### GIVEN INFORMATION
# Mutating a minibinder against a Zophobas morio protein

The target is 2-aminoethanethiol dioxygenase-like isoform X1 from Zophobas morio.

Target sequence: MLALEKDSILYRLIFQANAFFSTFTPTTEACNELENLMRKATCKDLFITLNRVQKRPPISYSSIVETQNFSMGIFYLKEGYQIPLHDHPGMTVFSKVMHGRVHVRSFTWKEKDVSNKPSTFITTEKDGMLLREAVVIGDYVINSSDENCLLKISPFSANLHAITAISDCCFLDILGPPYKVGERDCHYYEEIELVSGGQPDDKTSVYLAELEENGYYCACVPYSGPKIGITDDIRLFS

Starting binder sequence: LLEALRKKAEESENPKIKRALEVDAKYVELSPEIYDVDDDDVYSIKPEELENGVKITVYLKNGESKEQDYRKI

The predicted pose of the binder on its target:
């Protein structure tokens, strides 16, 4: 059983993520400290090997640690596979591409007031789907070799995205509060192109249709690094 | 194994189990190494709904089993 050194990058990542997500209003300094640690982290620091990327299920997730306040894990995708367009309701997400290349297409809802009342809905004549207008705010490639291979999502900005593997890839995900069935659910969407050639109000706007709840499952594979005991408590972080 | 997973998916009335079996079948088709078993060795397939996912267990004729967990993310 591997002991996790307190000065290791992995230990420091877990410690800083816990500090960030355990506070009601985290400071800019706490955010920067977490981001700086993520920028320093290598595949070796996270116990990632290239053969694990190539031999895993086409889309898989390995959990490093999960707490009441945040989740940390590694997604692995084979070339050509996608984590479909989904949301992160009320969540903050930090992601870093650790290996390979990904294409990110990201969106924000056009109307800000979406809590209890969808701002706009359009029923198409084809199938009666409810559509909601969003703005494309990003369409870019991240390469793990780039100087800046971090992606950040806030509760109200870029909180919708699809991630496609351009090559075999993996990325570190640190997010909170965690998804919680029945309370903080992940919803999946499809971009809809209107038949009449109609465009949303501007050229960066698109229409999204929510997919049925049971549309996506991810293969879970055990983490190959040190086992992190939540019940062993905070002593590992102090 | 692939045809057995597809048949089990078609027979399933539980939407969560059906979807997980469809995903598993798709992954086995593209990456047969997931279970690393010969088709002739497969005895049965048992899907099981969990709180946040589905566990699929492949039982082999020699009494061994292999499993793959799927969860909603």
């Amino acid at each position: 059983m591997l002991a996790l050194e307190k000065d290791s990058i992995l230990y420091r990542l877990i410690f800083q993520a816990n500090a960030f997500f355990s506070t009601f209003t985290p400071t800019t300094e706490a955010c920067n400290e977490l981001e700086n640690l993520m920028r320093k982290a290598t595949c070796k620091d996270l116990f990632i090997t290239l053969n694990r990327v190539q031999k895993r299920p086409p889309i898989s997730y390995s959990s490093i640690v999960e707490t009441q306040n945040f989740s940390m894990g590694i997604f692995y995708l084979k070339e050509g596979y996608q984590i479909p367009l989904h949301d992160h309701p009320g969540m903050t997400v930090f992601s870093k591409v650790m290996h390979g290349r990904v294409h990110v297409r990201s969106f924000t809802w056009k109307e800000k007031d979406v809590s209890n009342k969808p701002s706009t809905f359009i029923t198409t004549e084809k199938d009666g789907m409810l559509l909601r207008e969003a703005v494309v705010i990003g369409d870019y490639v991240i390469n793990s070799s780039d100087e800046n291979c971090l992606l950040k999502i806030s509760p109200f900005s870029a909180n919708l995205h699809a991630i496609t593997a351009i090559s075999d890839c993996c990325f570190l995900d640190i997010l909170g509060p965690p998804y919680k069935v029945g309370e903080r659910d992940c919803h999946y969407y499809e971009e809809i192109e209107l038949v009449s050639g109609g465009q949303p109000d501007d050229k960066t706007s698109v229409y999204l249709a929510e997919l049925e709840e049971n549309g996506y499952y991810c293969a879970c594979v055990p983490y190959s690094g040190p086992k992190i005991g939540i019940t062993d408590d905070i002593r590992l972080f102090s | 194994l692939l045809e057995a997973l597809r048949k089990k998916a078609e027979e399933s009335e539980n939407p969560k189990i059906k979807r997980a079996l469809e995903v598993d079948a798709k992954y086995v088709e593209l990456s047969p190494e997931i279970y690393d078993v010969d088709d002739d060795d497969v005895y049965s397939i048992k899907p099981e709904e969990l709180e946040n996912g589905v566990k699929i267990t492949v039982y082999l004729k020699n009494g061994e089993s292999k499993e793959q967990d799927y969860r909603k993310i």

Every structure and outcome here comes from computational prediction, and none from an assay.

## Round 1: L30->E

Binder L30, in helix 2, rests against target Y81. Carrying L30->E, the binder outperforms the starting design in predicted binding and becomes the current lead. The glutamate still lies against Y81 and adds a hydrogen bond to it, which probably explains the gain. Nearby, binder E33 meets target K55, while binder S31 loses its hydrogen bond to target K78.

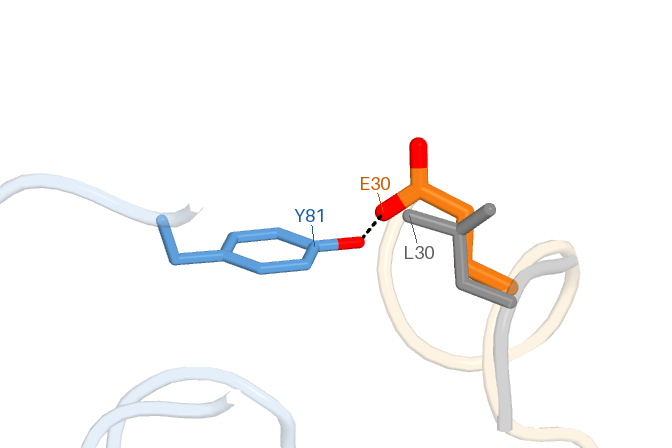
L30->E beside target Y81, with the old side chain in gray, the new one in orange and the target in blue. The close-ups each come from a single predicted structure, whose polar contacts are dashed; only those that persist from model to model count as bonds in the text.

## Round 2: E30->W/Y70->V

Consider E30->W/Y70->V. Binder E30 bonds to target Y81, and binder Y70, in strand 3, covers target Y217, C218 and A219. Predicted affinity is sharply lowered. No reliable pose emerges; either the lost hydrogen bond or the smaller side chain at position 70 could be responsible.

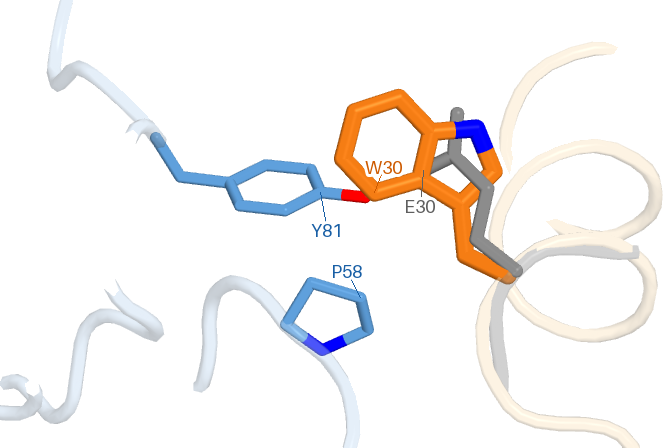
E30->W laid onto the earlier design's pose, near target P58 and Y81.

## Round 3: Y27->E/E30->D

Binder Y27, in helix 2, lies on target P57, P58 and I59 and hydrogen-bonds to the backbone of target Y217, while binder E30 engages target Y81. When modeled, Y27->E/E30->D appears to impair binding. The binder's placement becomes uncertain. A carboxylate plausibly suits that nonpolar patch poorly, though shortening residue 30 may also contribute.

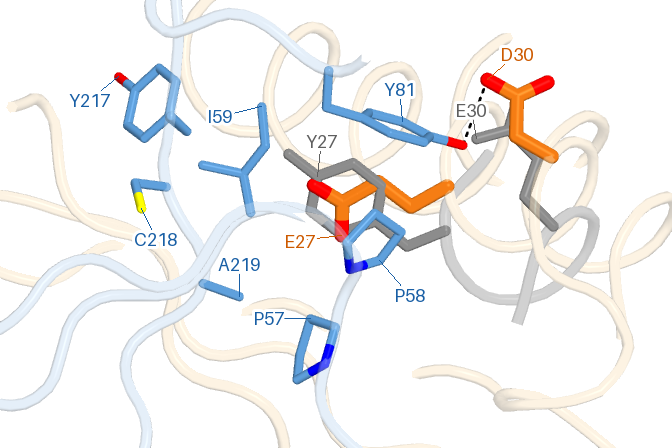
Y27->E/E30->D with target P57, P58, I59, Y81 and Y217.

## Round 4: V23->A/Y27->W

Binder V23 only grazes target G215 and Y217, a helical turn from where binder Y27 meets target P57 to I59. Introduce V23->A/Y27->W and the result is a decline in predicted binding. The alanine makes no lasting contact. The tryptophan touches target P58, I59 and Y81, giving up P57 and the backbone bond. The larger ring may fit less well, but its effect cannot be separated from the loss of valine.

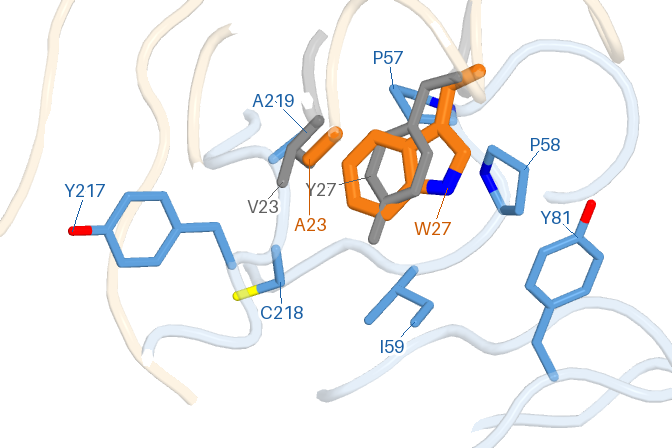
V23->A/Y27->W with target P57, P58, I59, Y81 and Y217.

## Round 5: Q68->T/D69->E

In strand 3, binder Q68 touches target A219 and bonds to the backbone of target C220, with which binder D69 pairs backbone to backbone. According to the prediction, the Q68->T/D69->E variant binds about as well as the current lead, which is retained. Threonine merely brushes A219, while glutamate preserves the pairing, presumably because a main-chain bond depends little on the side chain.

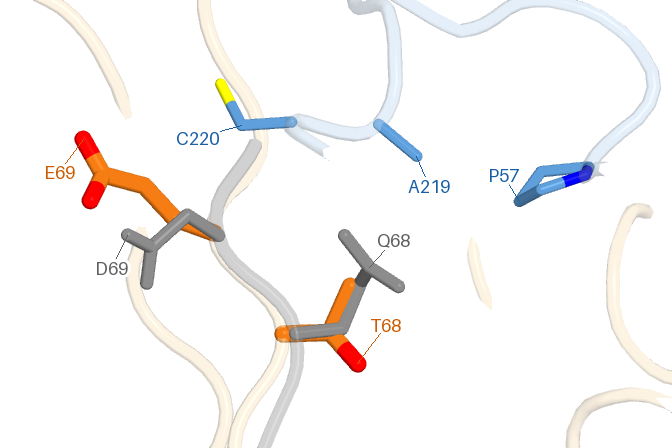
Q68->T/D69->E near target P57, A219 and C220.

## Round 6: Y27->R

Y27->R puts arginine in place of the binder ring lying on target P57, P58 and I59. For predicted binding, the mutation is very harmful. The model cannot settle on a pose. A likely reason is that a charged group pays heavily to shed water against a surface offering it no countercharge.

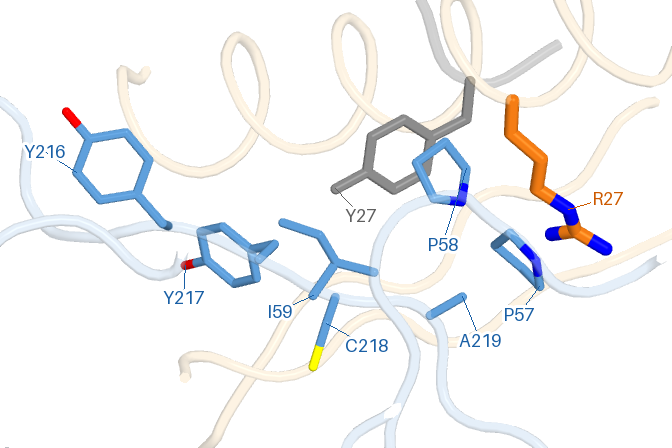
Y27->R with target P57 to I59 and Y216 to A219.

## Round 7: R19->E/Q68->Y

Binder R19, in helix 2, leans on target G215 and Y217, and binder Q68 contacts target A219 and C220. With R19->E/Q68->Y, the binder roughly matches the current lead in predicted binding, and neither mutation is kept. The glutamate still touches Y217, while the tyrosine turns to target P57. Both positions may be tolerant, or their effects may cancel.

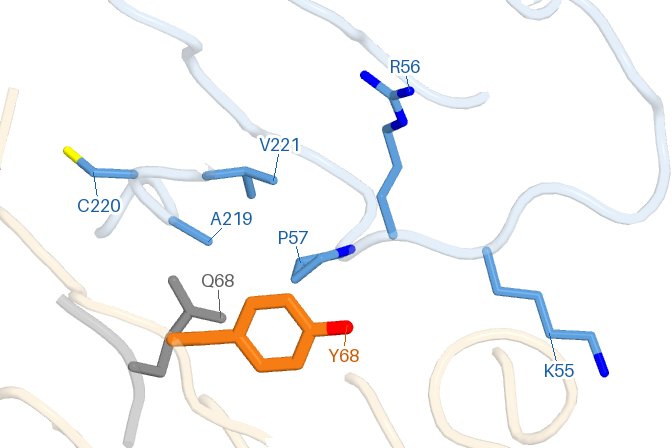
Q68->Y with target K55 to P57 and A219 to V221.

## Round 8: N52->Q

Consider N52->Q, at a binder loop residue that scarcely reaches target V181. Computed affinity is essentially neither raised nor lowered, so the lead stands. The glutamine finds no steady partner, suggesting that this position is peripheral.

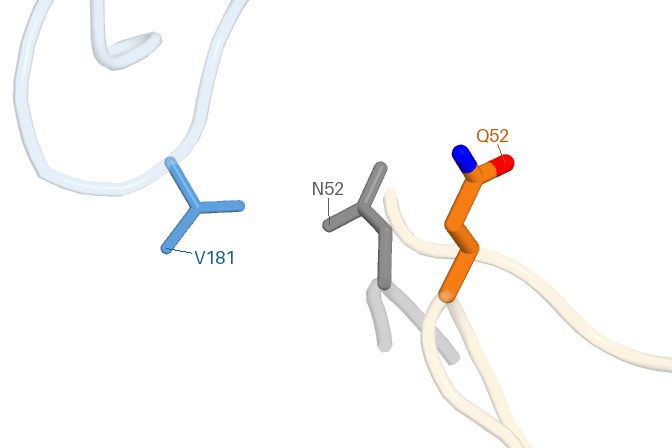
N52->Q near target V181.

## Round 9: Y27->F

### WHAT YOU SHOULD DO
The finished copy should match the data above word for word and contain no pictures.

### EXERCISE OUTPUT
# Mutating a minibinder against a Zophobas morio protein

The target is 2-aminoethanethiol dioxygenase-like isoform X1 from Zophobas morio.

Target sequence: MLALEKDSILYRLIFQANAFFSTFTPTTEACNELENLMRKATCKDLFITLNRVQKRPPISYSSIVETQNFSMGIFYLKEGYQIPLHDHPGMTVFSKVMHGRVHVRSFTWKEKDVSNKPSTFITTEKDGMLLREAVVIGDYVINSSDENCLLKISPFSANLHAITAISDCCFLDILGPPYKVGERDCHYYEEIELVSGGQPDDKTSVYLAELEENGYYCACVPYSGPKIGITDDIRLFS

Starting binder sequence: LLEALRKKAEESENPKIKRALEVDAKYVELSPEIYDVDDDDVYSIKPEELENGVKITVYLKNGESKEQDYRKI

The predicted pose of the binder on its target:
């Protein structure tokens, strides 16, 4: 059983993520400290090997640690596979591409007031789907070799995205509060192109249709690094 | 194994189990190494709904089993 050194990058990542997500209003300094640690982290620091990327299920997730306040894990995708367009309701997400290349297409809802009342809905004549207008705010490639291979999502900005593997890839995900069935659910969407050639109000706007709840499952594979005991408590972080 | 997973998916009335079996079948088709078993060795397939996912267990004729967990993310 591997002991996790307190000065290791992995230990420091877990410690800083816990500090960030355990506070009601985290400071800019706490955010920067977490981001700086993520920028320093290598595949070796996270116990990632290239053969694990190539031999895993086409889309898989390995959990490093999960707490009441945040989740940390590694997604692995084979070339050509996608984590479909989904949301992160009320969540903050930090992601870093650790290996390979990904294409990110990201969106924000056009109307800000979406809590209890969808701002706009359009029923198409084809199938009666409810559509909601969003703005494309990003369409870019991240390469793990780039100087800046971090992606950040806030509760109200870029909180919708699809991630496609351009090559075999993996990325570190640190997010909170965690998804919680029945309370903080992940919803999946499809971009809809209107038949009449109609465009949303501007050229960066698109229409999204929510997919049925049971549309996506991810293969879970055990983490190959040190086992992190939540019940062993905070002593590992102090 | 692939045809057995597809048949089990078609027979399933539980939407969560059906979807997980469809995903598993798709992954086995593209990456047969997931279970690393010969088709002739497969005895049965048992899907099981969990709180946040589905566990699929492949039982082999020699009494061994292999499993793959799927969860909603």
């Amino acid at each position: 059983m591997l002991a996790l050194e307190k000065d290791s990058i992995l230990y420091r990542l877990i410690f800083q993520a816990n500090a960030f997500f355990s506070t009601f209003t985290p400071t800019t300094e706490a955010c920067n400290e977490l981001e700086n640690l993520m920028r320093k982290a290598t595949c070796k620091d996270l116990f990632i090997t290239l053969n694990r990327v190539q031999k895993r299920p086409p889309i898989s997730y390995s959990s490093i640690v999960e707490t009441q306040n945040f989740s940390m894990g590694i997604f692995y995708l084979k070339e050509g596979y996608q984590i479909p367009l989904h949301d992160h309701p009320g969540m903050t997400v930090f992601s870093k591409v650790m290996h390979g290349r990904v294409h990110v297409r990201s969106f924000t809802w056009k109307e800000k007031d979406v809590s209890n009342k969808p701002s706009t809905f359009i029923t198409t004549e084809k199938d009666g789907m409810l559509l909601r207008e969003a703005v494309v705010i990003g369409d870019y490639v991240i390469n793990s070799s780039d100087e800046n291979c971090l992606l950040k999502i806030s509760p109200f900005s870029a909180n919708l995205h699809a991630i496609t593997a351009i090559s075999d890839c993996c990325f570190l995900d640190i997010l909170g509060p965690p998804y919680k069935v029945g309370e903080r659910d992940c919803h999946y969407y499809e971009e809809i192109e209107l038949v009449s050639g109609g465009q949303p109000d501007d050229k960066t706007s698109v229409y999204l249709a929510e997919l049925e709840e049971n549309g996506y499952y991810c293969a879970c594979v055990p983490y190959s690094g040190p086992k992190i005991g939540i019940t062993d408590d905070i002593r590992l972080f102090s | 194994l692939l045809e057995a997973l597809r048949k089990k998916a078609e027979e399933s009335e539980n939407p969560k189990i059906k979807r997980a079996l469809e995903v598993d079948a798709k992954y086995v088709e593209l990456s047969p190494e997931i279970y690393d078993v010969d088709d002739d060795d497969v005895y049965s397939i048992k899907p099981e709904e969990l709180e946040n996912g589905v566990k699929i267990t492949v039982y082999l004729k020699n009494g061994e089993s292999k499993e793959q967990d799927y969860r909603k993310i």

Every structure and outcome here comes from computational prediction, and none from an assay.

## Round 1: L30->E

Binder L30, in helix 2, rests against target Y81. Carrying L30->E, the binder outperforms the starting design in predicted binding and becomes the current lead. The glutamate still lies against Y81 and adds a hydrogen bond to it, which probably explains the gain. Nearby, binder E33 meets target K55, while binder S31 loses its hydrogen bond to target K78.

L30->E beside target Y81, with the old side chain in gray, the new one in orange and the target in blue. The close-ups each come from a single predicted structure, whose polar contacts are dashed; only those that persist from model to model count as bonds in the text.

## Round 2: E30->W/Y70->V

Consider E30->W/Y70->V. Binder E30 bonds to target Y81, and binder Y70, in strand 3, covers target Y217, C218 and A219. Predicted affinity is sharply lowered. No reliable pose emerges; either the lost hydrogen bond or the smaller side chain at position 70 could be responsible.

E30->W laid onto the earlier design's pose, near target P58 and Y81.

## Round 3: Y27->E/E30->D

Binder Y27, in helix 2, lies on target P57, P58 and I59 and hydrogen-bonds to the backbone of target Y217, while binder E30 engages target Y81. When modeled, Y27->E/E30->D appears to impair binding. The binder's placement becomes uncertain. A carboxylate plausibly suits that nonpolar patch poorly, though shortening residue 30 may also contribute.

Y27->E/E30->D with target P57, P58, I59, Y81 and Y217.

## Round 4: V23->A/Y27->W

Binder V23 only grazes target G215 and Y217, a helical turn from where binder Y27 meets target P57 to I59. Introduce V23->A/Y27->W and the result is a decline in predicted binding. The alanine makes no lasting contact. The tryptophan touches target P58, I59 and Y81, giving up P57 and the backbone bond. The larger ring may fit less well, but its effect cannot be separated from the loss of valine.

V23->A/Y27->W with target P57, P58, I59, Y81 and Y217.

## Round 5: Q68->T/D69->E

In strand 3, binder Q68 touches target A219 and bonds to the backbone of target C220, with which binder D69 pairs backbone to backbone. According to the prediction, the Q68->T/D69->E variant binds about as well as the current lead, which is retained. Threonine merely brushes A219, while glutamate preserves the pairing, presumably because a main-chain bond depends little on the side chain.

Q68->T/D69->E near target P57, A219 and C220.

## Round 6: Y27->R

Y27->R puts arginine in place of the binder ring lying on target P57, P58 and I59. For predicted binding, the mutation is very harmful. The model cannot settle on a pose. A likely reason is that a charged group pays heavily to shed water against a surface offering it no countercharge.

Y27->R with target P57 to I59 and Y216 to A219.

## Round 7: R19->E/Q68->Y

Binder R19, in helix 2, leans on target G215 and Y217, and binder Q68 contacts target A219 and C220. With R19->E/Q68->Y, the binder roughly matches the current lead in predicted binding, and neither mutation is kept. The glutamate still touches Y217, while the tyrosine turns to target P57. Both positions may be tolerant, or their effects may cancel.

Q68->Y with target K55 to P57 and A219 to V221.

## Round 8: N52->Q

Consider N52->Q, at a binder loop residue that scarcely reaches target V181. Computed affinity is essentially neither raised nor lowered, so the lead stands. The glutamine finds no steady partner, suggesting that this position is peripheral.

N52->Q near target V181.

## Round 9: Y27->F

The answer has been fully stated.